Das Problem sind allerdings nicht unbedingt nur Parteispenden, die die bürgerlichen (wahrscheinlich aus Scham) nicht offenlegen. Das weitaus grössere Übel sind Ämter und Mandate in der Privatwirtschaft, welche einzig zu dem Zweck geschaffen werden, Politiker für ihre Interessensbindungen zu entlöhnen.

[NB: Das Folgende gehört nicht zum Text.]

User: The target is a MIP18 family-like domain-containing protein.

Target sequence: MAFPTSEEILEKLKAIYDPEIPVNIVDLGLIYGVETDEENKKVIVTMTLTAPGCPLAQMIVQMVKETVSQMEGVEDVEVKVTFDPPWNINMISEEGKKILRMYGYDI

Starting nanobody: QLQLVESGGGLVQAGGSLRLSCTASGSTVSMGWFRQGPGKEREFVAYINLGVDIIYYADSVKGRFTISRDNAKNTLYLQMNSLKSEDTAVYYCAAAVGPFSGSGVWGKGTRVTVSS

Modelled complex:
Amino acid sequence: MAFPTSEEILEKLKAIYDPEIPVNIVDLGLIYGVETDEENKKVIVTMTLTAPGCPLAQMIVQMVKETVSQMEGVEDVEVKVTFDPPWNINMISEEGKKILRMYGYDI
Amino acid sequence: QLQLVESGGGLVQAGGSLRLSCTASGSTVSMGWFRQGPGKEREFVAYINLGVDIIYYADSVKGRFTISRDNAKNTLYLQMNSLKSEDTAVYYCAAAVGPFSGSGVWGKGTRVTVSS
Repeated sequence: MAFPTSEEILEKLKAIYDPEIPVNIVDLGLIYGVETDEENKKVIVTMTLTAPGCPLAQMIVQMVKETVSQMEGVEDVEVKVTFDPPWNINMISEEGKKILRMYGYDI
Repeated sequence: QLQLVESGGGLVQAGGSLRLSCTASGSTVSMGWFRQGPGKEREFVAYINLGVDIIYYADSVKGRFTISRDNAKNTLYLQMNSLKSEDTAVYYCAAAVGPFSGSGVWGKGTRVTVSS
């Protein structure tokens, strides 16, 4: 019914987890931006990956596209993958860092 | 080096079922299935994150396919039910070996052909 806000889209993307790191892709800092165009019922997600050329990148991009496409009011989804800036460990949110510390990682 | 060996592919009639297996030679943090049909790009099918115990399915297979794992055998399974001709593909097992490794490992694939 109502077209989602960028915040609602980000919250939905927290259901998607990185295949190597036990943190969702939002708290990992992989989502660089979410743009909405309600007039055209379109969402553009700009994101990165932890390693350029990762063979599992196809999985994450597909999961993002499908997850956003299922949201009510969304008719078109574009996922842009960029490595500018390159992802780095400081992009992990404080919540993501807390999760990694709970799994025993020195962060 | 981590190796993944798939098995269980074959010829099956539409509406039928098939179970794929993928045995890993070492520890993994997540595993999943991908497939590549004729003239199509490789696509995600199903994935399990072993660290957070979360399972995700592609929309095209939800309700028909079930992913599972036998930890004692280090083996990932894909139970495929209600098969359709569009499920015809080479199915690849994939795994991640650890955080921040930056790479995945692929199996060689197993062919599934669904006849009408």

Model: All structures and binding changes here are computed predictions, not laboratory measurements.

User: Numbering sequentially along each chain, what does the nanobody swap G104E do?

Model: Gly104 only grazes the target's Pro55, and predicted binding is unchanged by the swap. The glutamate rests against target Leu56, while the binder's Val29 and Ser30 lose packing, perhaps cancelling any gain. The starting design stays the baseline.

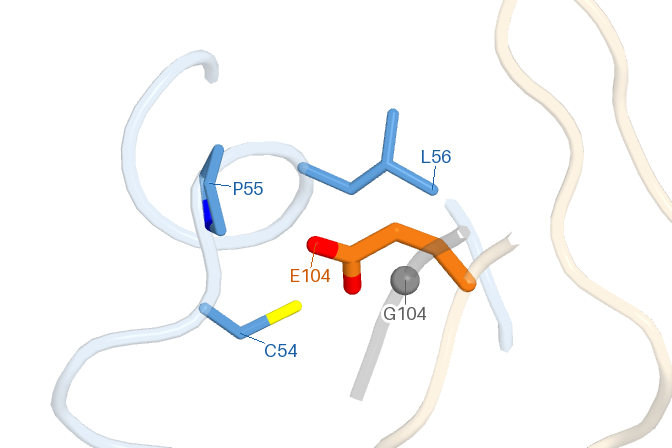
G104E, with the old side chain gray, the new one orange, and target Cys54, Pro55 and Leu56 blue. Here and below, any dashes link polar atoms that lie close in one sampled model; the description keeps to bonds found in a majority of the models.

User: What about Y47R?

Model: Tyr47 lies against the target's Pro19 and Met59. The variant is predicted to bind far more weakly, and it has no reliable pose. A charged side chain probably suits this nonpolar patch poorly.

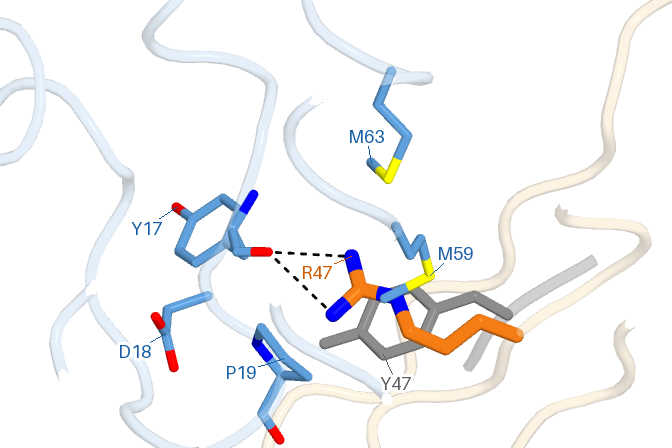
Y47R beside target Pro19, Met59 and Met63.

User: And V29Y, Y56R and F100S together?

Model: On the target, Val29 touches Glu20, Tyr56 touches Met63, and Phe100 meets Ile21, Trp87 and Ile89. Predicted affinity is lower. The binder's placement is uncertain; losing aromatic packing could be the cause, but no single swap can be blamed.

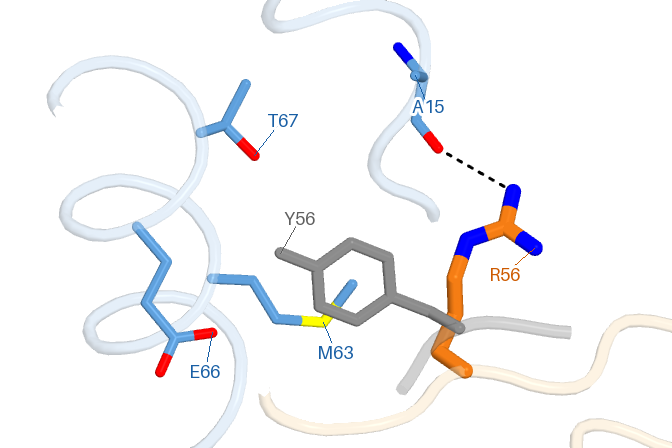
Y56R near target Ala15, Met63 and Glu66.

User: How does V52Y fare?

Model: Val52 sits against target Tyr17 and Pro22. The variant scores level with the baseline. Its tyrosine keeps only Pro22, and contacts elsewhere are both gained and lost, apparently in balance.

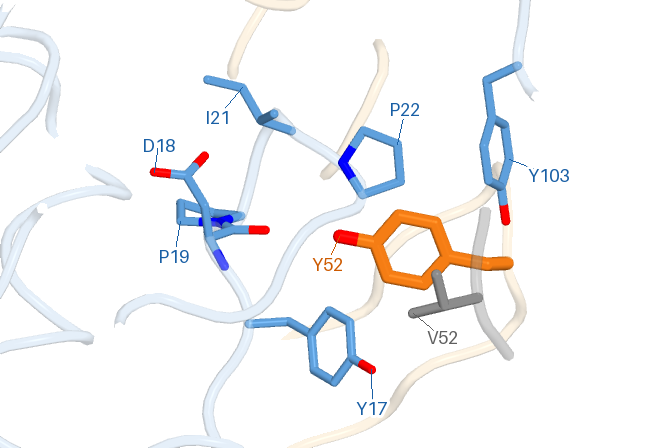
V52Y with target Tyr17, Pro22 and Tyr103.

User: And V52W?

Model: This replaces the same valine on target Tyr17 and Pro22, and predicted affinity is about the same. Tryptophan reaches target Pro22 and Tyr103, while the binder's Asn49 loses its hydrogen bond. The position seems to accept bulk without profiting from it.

Wenn ein CVP-Bundesrat bspw. jahrelang Agrarpolitik einzig im Sinne der Grossverteiler und Nahrungsmittelmultis gemacht hat, und er dann "zufällig" nach dem Rücktritt ein Verwaltungsratsmandat beim Milchproduzenten Emmi erhält, dann grenzt das doch schon an Korruption. Ähnliche Geschichten findet man bei der Néstlé, der Swiss Re, CS und UBS sowie bei der NZZ. Immer wieder erhalten Politiker "aus heiterem Himmel" Verwaltungsratsmandate von Firmen, die in Branchen arbeiten, für die der zu bestechende Politiker über keinerlei Qualifikationen verfügt. Man muss nur einmal als Nationalrat gewählt werden und schon erhält man mindestens 20 Verwaltungsratsmandate - mit entsprechenden Boni, Fringe Benefits und Abzockerlöhnen.
Man muss nicht den ehemaligen Nationalratspräsidenten Peter Hess (CVP) erwähnen oder den freisinnigen Wirtschaftsfilz, der sich regelmässig für die Economiesuisse (politisch) prostituiert. Es ist ein offenes Geheimnis, dass die Bürgerlichen durch und durch korrupt sind.
Mich wundert es da nicht, graut es den Bürgerlichen vor einer Offenlegung. Womöglich müssten sie sich dann zutiefst schämen für ihre einseitige Lobbypolitik, ihre Käuflichkeit, ihr ewiges Duckmäusertum und ihren Kadavergehorsam gegenüber multinationalen Konzernen.